Sim, somos livres para escolher os privilégios mortais transitórios. No entanto, está para vir o grande momento em que todo joelho se dobrará e toda língua confessará que Jesus é o Cristo! (Mosias 27:31; D&C 88:104) As galerias e os tronos mortais estarão, então, vazios. Até o grande e espaçoso edifício cairá, e quão grande será a sua queda! (Ver 1 Néfi 8:26–28.) Nessa ocasião, até aqueles que viveram sem Deus no mundo também confessarão que Deus é Deus! (Ver Mosias 27:31.) Enquanto isso, Seu caráter e atributos devem inspirar nossa adoração e incentivar-nos a imitá-los.
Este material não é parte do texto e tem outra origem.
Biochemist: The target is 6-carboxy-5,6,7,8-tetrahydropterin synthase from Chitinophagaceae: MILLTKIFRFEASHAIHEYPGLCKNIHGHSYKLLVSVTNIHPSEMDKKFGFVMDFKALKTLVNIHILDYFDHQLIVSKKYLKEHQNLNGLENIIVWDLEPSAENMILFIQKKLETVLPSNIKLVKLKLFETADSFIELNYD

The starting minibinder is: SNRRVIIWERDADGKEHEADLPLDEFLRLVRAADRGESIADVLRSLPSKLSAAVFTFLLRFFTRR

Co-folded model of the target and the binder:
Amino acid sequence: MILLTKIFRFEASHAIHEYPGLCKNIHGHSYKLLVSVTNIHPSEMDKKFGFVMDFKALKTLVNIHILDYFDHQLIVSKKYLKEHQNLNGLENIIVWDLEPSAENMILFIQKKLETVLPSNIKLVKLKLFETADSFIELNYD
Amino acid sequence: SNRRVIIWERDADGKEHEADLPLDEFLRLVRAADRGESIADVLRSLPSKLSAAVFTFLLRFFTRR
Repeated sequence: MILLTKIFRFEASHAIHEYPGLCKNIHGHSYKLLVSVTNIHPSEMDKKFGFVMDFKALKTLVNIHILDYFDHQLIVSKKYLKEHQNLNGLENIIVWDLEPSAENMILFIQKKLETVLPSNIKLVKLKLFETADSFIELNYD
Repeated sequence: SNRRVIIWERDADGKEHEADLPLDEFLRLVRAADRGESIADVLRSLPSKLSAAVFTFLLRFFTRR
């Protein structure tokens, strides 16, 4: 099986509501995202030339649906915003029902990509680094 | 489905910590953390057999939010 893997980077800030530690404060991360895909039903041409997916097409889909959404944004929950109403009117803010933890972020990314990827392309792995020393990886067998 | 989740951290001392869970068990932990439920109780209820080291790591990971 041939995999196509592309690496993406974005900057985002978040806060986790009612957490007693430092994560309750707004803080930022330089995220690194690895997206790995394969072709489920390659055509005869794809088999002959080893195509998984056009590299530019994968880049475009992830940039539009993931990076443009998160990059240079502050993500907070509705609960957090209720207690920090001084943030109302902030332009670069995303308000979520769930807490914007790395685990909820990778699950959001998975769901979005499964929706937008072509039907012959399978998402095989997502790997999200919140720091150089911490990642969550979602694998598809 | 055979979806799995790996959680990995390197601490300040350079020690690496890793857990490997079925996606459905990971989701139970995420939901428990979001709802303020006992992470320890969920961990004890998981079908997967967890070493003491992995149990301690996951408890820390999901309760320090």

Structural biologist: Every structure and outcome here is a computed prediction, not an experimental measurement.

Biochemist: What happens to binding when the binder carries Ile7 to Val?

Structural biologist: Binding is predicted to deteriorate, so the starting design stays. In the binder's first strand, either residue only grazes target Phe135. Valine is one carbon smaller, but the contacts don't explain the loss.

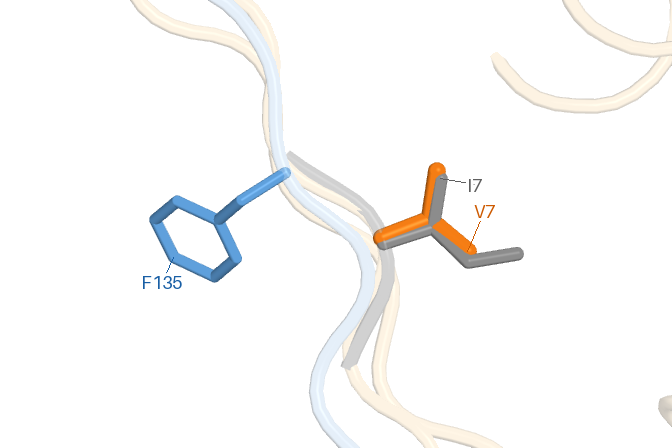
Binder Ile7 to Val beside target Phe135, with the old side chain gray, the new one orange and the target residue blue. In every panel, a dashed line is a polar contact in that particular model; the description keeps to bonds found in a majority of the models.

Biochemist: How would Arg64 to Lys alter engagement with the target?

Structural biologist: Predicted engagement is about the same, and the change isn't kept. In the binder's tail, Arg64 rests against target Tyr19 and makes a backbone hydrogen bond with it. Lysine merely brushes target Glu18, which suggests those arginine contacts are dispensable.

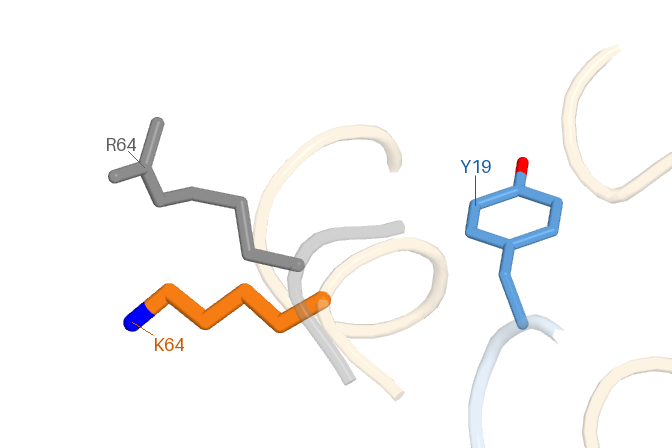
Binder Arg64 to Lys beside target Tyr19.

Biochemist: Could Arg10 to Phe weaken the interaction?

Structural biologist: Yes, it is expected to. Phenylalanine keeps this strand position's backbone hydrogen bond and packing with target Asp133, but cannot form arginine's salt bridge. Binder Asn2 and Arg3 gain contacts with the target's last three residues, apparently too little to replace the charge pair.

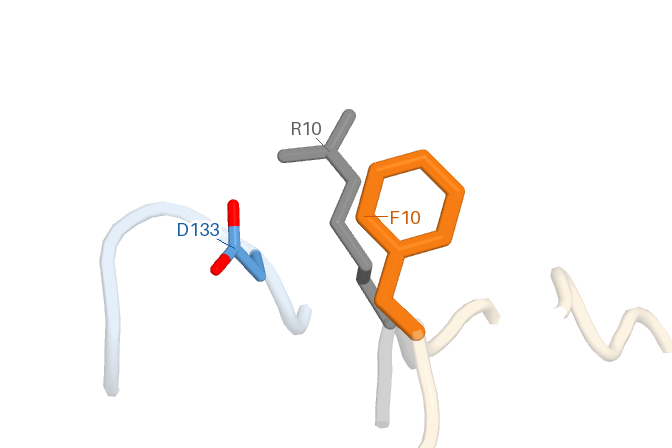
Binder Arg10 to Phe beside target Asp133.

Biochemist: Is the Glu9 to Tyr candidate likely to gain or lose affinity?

Não é maravilhoso, irmãos e irmãs, que Deus, que conhece todas as coisas, despenda Seu tempo ouvindo nossas orações? Comparado a esse fato de proporções cósmicas, o que o mundo tem realmente a nos oferecer? Uma salva de palmas, um fugaz momento de adulação ou um olhar de aprovação de um César morto?

Que o Senhor nos abençoe para vermos as coisas como realmente são e como realmente serão (ver Jacó 4:13; D&C 93:24). Glorifiquemos, honremos e louvemos a Deus, que é o que faço neste instante, no santo nome de Jesus Cristo. Amém.